Nasi Uduk Duile, Peluang Bisnis Nasi Uduk Khas Betawi Yang Omzetnya “Duile”

Mengusung brand Nasi Uduk Duile, Novi Tri Hendarta telah memiliki tiga mitra dan satu gerai pusat yang tersebar di Tangerang. Bagaimana peluang bisnisnya?

Siapa yang tak tahu kuliner yang satu ini, terutama bagi mereka penduduk Jakarta. Ya, nasi uduk merupakan kuliner khas yang ada di ibu kota yang selalu menjadi favorit disaat kapanpun. Salah satu pelaku bisnis yang menerapkan peluang franchise adalah Nasi Uduk Betawi Duile

Nasi memang telah menjadi bahan makanan pokok masyarakat Indonesia. Jenis olahannya pun telah beragam, salah satunya adalah nasi uduk yang diolah menggunakan santan, daun salam dan sereh.

Kuliner yang berasal dari masyarakat Betawi ini akan banyak dijumpai di kawasan Jabodetabek terutama pada pagi dan malam hari. Meskipun merupakan makanan khas Betawi namun saat ini penjualnya tidak hanya orang Betawi. Kedainya pun kini tidak hanya dijumpai di pinggiran jalan, namun kedai dan resto sekarang juga tak mau ketinggalan menjual kudapan yang satu ini.

Salah satu penjual nasi uduk khas Betawi yang telah menjual nasi uduk sejak tahun 2012 silam adalah Novi Tri Hendarta. Dengan mengusung brand Nasi Uduk Duile, Novi telah memiliki tiga mitra dan satu gerai pusat yang tersebar di Tangerang dengan omzet yang menggiurkan. Lalu seperti apakah usaha nasi uduk duile Bu Novi ini?

Nasi Uduk Betawi Duile sendiri menawarkan menu nasi uduk beserta lauk-pauknnya seperti empal, ayam goreng, paru, perkedel, semur jengkol, semur telur, tahu, tempe serta aneka minuman. Harga jual nasi uduk yang nama yang diambil dari bahasa betawi ini adalah berkisar Rp 3.000 per porsi dan lauk-pauknnya dibandrol mulai Rp 1.000- Rp 15.000.

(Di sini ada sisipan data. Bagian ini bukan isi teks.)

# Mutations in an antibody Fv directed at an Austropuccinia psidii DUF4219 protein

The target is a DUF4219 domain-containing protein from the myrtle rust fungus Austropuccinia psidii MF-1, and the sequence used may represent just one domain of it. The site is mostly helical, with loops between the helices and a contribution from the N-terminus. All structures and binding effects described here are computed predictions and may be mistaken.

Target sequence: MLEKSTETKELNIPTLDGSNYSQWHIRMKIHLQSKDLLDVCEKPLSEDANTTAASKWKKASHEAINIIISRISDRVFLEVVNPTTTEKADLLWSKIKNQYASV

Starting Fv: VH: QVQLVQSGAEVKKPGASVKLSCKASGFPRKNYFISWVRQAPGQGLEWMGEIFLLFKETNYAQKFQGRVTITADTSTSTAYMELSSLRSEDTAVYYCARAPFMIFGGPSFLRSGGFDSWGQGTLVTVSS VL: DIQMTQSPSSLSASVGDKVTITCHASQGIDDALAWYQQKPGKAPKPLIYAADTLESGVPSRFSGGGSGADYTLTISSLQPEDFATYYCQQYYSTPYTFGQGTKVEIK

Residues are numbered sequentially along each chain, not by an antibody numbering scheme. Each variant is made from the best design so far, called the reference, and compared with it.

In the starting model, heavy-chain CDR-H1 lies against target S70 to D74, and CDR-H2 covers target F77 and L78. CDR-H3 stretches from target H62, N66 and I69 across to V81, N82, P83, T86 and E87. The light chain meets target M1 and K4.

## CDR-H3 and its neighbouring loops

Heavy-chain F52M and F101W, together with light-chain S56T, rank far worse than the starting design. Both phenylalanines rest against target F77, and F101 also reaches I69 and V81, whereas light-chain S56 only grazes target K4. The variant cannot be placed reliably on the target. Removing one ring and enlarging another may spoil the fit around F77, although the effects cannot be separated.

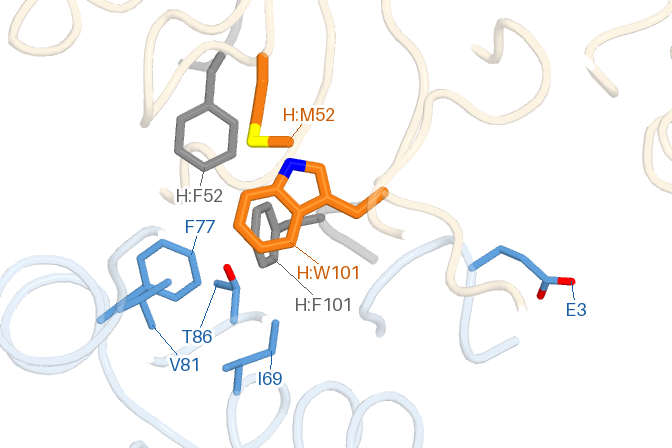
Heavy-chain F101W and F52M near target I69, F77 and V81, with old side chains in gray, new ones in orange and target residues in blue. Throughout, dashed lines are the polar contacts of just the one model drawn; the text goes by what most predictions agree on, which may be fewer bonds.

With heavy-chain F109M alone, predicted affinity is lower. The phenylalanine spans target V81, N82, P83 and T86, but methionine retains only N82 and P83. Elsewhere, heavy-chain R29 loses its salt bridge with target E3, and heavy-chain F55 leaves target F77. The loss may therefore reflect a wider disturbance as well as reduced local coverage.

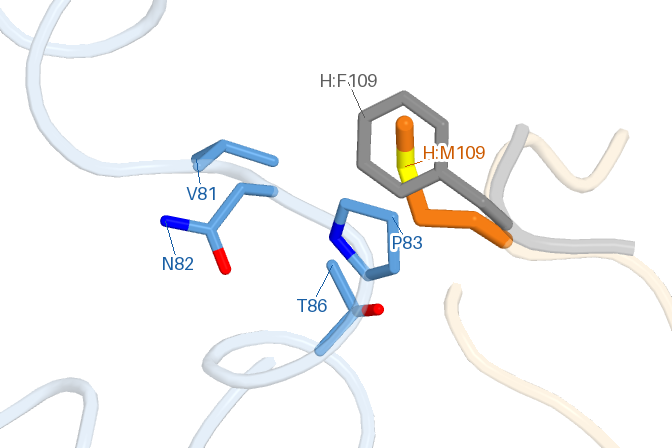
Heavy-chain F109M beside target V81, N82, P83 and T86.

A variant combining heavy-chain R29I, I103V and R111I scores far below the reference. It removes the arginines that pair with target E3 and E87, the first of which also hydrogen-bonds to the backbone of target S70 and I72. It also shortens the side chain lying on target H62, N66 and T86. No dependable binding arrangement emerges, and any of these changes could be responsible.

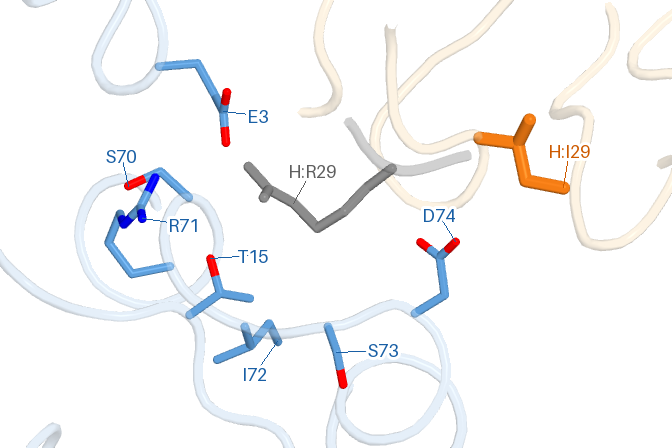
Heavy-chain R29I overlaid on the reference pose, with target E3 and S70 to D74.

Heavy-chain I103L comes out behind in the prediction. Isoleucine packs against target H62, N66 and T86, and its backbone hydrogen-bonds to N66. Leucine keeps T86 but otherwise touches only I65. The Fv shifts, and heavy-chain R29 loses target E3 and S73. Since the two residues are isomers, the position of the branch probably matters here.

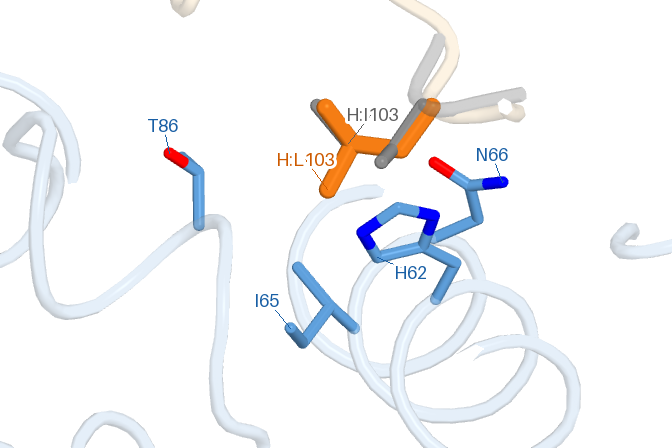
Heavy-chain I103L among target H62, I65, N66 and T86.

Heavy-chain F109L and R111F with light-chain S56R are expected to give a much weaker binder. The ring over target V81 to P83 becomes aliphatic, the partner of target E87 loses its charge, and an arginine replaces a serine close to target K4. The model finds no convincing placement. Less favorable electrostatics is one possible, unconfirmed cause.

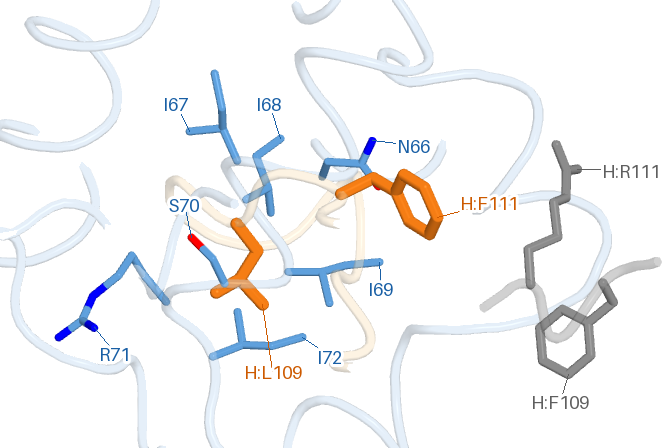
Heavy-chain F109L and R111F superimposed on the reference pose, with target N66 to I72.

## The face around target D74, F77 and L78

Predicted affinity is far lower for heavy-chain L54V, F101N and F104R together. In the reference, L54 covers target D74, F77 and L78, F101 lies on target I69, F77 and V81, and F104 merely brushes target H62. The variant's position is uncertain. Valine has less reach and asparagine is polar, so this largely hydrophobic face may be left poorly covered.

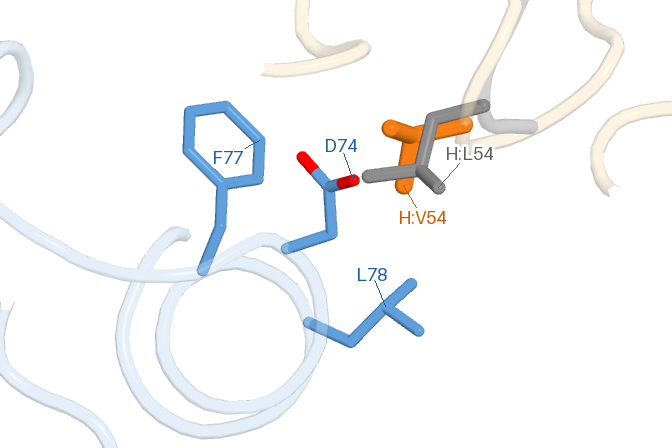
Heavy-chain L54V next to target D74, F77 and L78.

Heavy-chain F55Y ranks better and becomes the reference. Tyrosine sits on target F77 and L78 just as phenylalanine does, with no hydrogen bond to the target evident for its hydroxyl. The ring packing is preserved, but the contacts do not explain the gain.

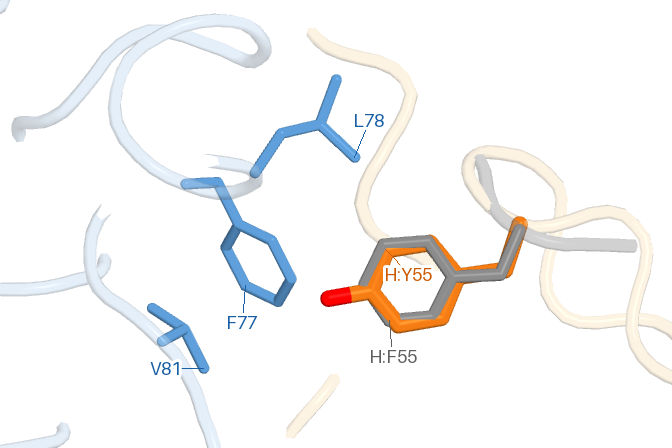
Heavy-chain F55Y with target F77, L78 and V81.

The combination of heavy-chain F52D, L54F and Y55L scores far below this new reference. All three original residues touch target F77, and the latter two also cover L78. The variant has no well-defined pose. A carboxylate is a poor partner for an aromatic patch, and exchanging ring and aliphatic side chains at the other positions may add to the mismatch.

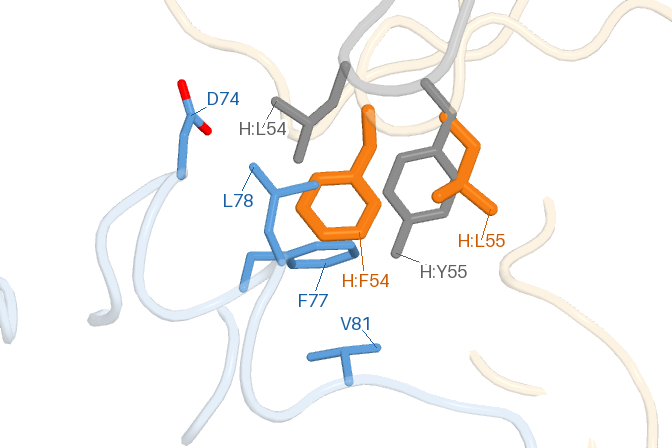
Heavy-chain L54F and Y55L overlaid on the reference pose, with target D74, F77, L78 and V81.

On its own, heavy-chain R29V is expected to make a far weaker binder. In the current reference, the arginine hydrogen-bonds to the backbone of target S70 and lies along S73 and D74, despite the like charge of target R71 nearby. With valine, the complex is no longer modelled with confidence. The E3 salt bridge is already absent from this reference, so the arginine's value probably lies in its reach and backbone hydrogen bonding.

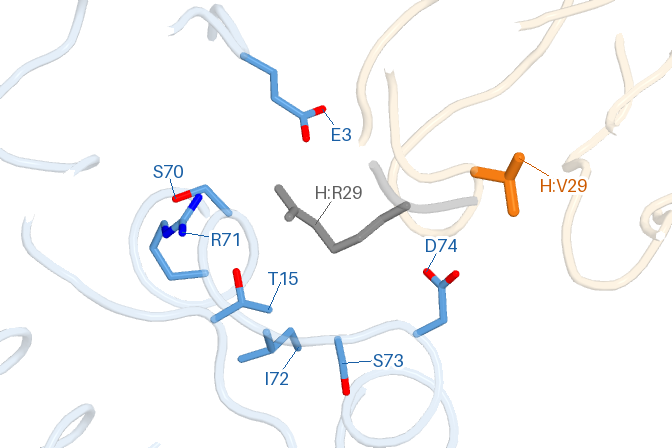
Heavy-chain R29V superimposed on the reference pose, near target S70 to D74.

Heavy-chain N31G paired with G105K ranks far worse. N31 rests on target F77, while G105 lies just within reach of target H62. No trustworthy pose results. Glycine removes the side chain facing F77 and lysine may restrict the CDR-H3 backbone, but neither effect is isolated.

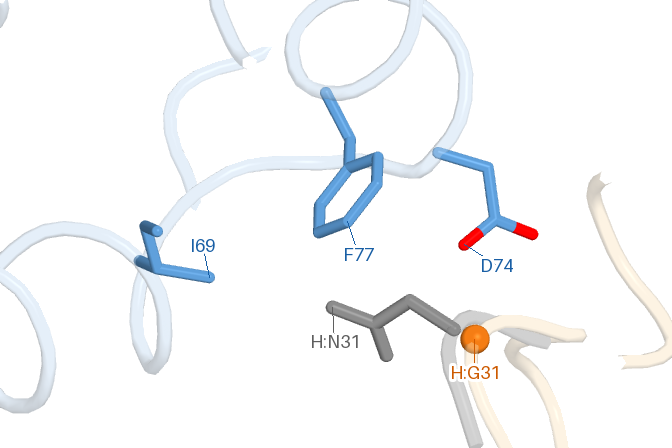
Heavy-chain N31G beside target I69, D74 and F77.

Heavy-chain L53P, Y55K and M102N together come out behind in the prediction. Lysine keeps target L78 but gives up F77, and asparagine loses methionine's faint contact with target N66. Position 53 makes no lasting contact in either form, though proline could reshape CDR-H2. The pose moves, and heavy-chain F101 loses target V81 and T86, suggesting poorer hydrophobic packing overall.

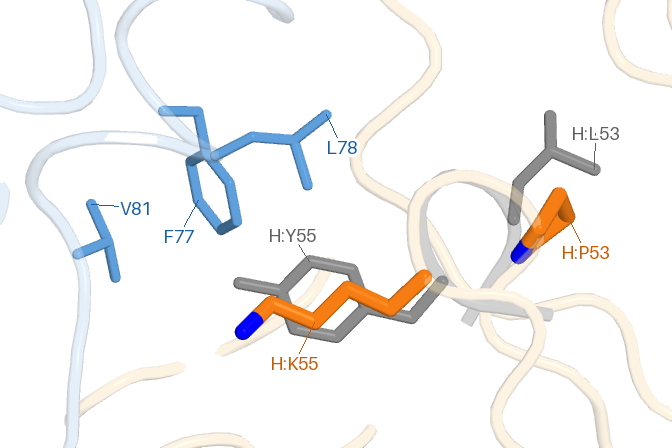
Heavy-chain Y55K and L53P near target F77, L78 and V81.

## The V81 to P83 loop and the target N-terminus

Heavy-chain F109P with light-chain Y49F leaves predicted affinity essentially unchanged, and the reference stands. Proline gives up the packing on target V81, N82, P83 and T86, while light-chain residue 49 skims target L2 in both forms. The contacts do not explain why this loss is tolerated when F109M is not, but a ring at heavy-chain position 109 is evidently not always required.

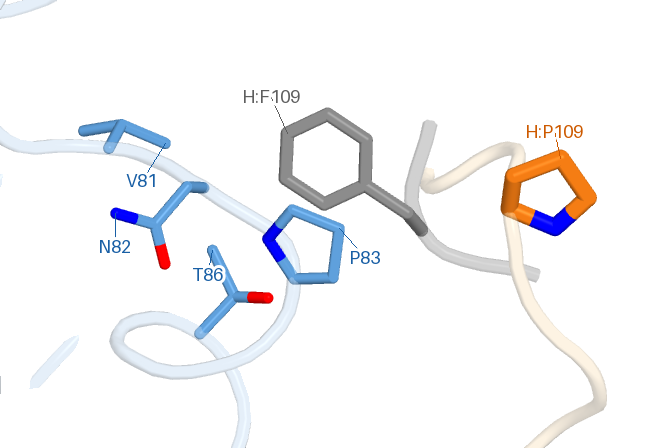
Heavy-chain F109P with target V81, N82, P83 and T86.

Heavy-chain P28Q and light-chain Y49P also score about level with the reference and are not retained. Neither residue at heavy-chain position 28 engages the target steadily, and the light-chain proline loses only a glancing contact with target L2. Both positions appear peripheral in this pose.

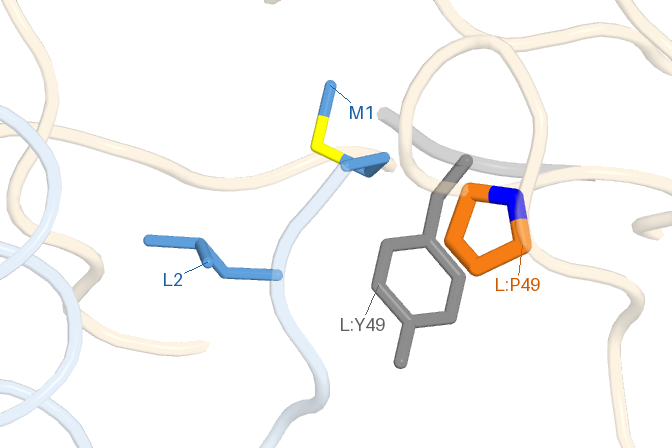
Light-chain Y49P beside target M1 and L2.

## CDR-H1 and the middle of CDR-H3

Novi mengatakan, kelebihan nasi uduk buatannya berasal dari rasanya yang nikmat karena resep rahasia dan menu selalu disajikan hangat. Penyajian Nasi Uduk Duile ini juga cukup unik karena memakai piring kaleng zaman dahulu.

Setelah berjalan tiga tahun usaha, usaha yang berawal di daerah Karawaci Tangerang ini mulai menawarkan kemitraan usaha di 2014. Tawaran kemitraan usaha nasi uduk ini memiliki paket investasi sebesar Rp 70 juta dan Rp 125 juta. Dua paket investasi ini berwujud mini resto senilai Rp 70 juta dan paket resto besar Rp 125 juta.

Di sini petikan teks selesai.